The problem with trying to effect a screeching change of economic direction in the middle of a Parliament – or at least a significant problem, for there are several – is timing.
A ‘long-term’ plan for growth is all very well, but it doesn’t have any chance of being implemented if it doesn’t secure the by now decidedly short-term objective of winning the next election in 2024.
When you account for the time it will take to legislate for various parts of the Chancellor’s exciting new septemberprogramm, then allow for however long it will take for the private sector to respond to incentives and start generating growth (assuming they do), two years suddenly feels like quite a tight timescale.
It is all the bolder because the Government has hardly fulfilled the promises it made to the electorate – especially the millions of voters who backed the Conservatives for the first time – at the 2019 election.
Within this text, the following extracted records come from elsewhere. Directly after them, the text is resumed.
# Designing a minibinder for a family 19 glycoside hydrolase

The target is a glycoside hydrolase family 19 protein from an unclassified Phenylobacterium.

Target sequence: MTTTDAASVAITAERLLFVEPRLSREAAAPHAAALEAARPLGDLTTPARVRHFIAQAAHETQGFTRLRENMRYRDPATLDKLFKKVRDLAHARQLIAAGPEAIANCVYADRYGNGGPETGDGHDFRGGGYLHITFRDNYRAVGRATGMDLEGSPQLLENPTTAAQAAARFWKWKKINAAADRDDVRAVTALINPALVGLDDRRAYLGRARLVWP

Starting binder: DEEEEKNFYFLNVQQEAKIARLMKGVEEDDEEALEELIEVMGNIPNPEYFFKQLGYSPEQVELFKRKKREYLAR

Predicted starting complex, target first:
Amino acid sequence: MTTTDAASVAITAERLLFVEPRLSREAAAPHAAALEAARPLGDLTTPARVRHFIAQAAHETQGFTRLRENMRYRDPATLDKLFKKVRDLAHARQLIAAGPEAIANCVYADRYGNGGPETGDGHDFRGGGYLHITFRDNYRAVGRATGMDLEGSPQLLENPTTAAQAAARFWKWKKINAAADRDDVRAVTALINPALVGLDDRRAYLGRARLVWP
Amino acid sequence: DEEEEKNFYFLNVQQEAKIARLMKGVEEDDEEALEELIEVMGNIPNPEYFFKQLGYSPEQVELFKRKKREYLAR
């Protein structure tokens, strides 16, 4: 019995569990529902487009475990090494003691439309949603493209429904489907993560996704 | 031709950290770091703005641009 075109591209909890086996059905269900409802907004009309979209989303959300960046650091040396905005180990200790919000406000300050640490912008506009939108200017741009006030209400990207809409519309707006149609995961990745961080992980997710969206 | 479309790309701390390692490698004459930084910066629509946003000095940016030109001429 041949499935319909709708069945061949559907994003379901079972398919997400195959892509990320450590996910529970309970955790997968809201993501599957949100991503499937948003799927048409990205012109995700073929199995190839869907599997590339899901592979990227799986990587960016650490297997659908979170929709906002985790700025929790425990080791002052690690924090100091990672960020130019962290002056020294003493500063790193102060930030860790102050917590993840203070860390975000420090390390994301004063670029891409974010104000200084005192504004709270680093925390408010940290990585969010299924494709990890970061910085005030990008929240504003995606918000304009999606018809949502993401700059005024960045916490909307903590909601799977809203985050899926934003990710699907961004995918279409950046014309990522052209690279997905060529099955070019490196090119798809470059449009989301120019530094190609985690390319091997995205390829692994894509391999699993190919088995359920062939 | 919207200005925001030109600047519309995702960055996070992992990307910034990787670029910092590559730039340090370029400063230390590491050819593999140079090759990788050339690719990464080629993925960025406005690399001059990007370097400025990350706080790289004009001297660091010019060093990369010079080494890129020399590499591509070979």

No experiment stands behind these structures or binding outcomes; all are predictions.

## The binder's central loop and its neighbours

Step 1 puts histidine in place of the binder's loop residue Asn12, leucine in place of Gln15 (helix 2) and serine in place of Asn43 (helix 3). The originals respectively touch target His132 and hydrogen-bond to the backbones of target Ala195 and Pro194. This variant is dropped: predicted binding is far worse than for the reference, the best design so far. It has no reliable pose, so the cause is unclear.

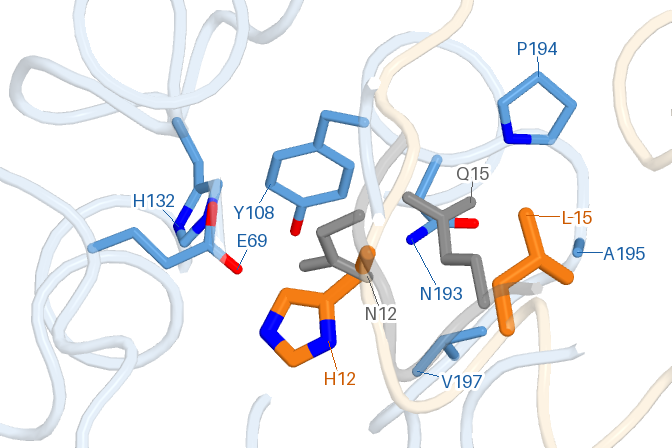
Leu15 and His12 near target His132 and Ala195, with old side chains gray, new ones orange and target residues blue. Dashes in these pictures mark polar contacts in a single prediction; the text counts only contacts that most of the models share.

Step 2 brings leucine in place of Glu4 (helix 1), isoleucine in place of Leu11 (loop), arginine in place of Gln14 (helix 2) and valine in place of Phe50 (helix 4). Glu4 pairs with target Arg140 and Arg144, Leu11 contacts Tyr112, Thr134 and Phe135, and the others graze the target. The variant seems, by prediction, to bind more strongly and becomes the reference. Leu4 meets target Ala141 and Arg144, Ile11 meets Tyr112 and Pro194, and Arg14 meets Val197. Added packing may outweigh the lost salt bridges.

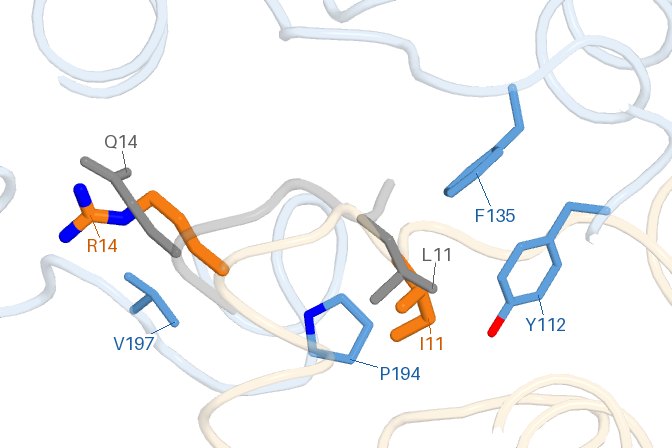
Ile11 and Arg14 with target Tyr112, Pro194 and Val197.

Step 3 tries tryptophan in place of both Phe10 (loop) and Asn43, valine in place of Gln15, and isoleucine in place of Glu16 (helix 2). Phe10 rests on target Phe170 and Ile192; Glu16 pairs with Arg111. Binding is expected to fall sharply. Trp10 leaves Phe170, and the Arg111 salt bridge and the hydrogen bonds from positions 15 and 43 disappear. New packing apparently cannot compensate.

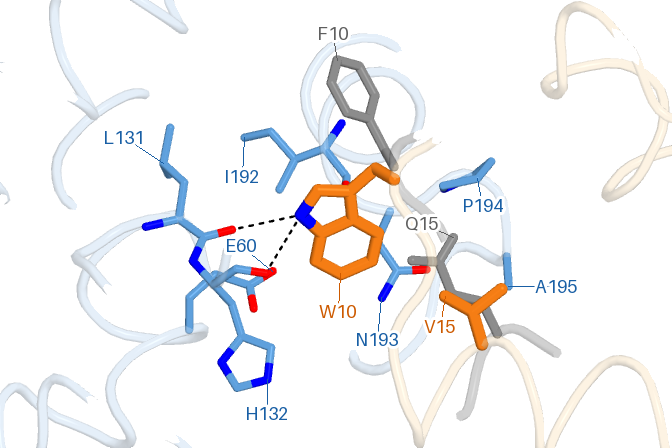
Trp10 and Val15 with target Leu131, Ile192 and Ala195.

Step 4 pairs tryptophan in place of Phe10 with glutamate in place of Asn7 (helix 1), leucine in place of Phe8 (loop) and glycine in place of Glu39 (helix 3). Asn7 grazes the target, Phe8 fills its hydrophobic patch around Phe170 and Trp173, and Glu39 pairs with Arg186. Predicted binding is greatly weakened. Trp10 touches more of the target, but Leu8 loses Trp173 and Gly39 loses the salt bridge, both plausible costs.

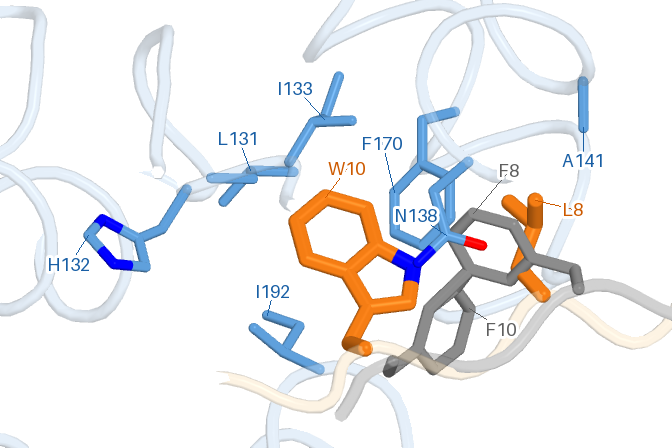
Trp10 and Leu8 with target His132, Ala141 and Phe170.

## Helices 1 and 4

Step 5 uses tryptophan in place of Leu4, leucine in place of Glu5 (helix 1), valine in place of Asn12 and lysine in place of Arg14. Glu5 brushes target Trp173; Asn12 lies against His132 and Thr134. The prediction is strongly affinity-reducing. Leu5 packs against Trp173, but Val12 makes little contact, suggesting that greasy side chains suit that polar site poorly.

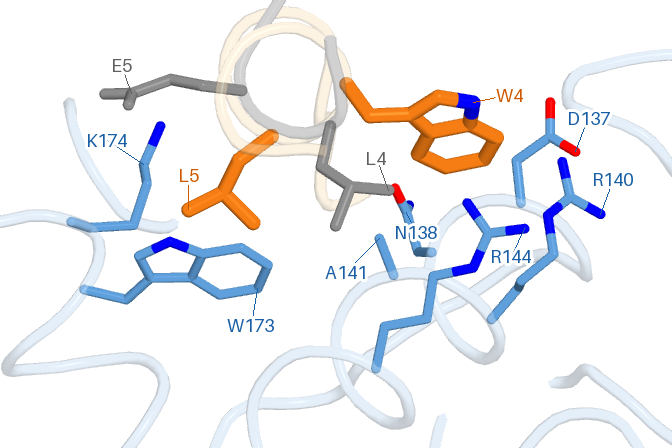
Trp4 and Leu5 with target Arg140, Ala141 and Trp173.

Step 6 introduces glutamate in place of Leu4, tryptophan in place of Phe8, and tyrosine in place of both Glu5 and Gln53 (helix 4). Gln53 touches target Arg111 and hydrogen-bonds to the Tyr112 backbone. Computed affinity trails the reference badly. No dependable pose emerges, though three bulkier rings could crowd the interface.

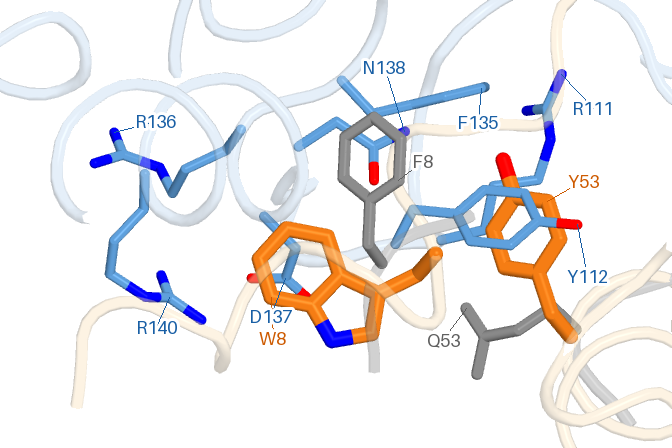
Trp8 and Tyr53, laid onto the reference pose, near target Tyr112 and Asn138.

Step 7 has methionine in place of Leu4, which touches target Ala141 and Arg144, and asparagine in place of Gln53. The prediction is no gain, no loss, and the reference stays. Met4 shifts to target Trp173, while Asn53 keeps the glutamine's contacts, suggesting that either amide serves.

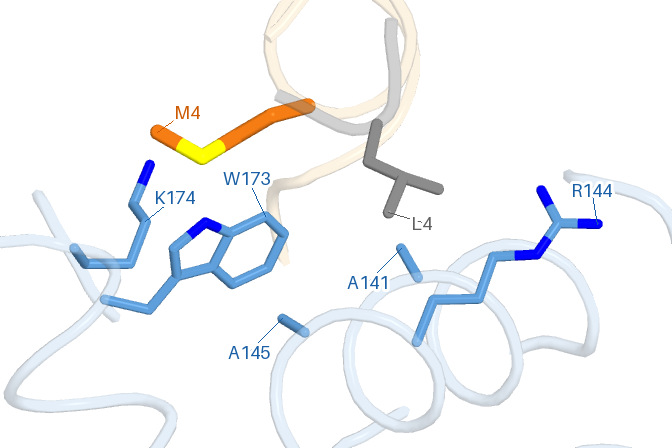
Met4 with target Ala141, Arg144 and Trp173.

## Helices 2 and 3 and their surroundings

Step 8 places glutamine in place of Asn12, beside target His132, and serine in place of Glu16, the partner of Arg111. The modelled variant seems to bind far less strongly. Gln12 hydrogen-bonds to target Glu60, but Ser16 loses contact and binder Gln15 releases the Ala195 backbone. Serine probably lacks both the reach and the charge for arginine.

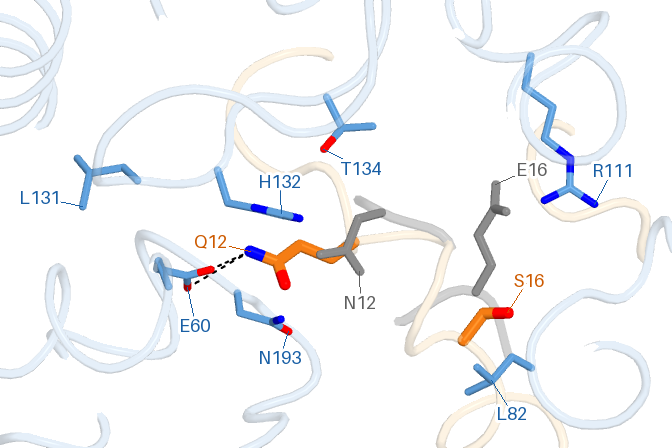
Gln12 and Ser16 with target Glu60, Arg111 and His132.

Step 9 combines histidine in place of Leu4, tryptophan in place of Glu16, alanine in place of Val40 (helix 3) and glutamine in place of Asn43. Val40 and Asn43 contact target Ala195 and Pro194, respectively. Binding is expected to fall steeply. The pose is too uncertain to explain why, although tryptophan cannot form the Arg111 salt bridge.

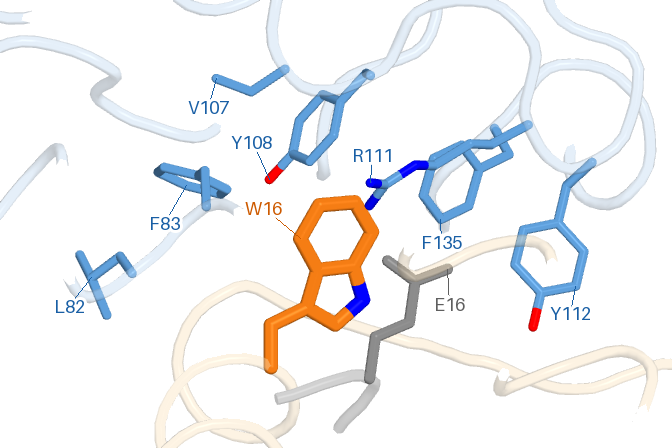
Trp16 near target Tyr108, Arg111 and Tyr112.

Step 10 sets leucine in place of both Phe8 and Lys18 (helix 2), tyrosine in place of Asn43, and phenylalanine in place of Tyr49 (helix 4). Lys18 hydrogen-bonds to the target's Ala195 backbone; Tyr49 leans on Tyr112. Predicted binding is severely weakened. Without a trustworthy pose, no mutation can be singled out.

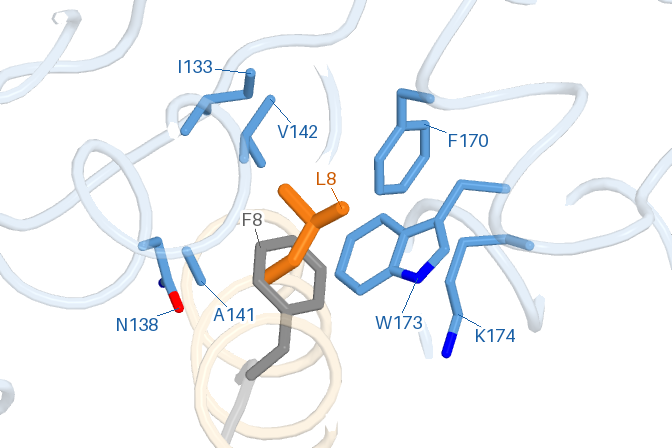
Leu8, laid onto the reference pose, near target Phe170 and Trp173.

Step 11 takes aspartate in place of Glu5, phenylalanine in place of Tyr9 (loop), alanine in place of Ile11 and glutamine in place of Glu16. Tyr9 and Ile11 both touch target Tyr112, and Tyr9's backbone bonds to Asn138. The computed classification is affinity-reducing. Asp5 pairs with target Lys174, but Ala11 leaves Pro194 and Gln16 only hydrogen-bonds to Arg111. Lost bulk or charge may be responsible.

There are some good reasons for this; most obviously, the pandemic consumed both all the Government’s attention and a vast amount of money for the first two years of the Parliament, leaving less time and cash for levelling up than anyone could have envisioned in 2019.
But it does mean that the Government might have been expected to make a priority on sealing the deal with those voters. Instead, Truss seemed in the early days of her premiership to be deathly allergic to even saying the words ‘levelling up’.
All of this is worth bearing in mind when assessing Kwasi Kwarteng’s proposals for ‘Investment Zones’ (outlined in a handy box on pages 17 and 18 of the above-linked Growth Plan), for they seem to be as close to a ‘Trussonomics’ version of levelling up as we have yet seen.
Whilst ministers seem not to have worked out all the details yet, the basic idea is that the Government will bundle together a series of pro-growth reforms – time-limited tax cuts, planning reform, and so on – together and grant them en bloc to areas that bid for the privilege.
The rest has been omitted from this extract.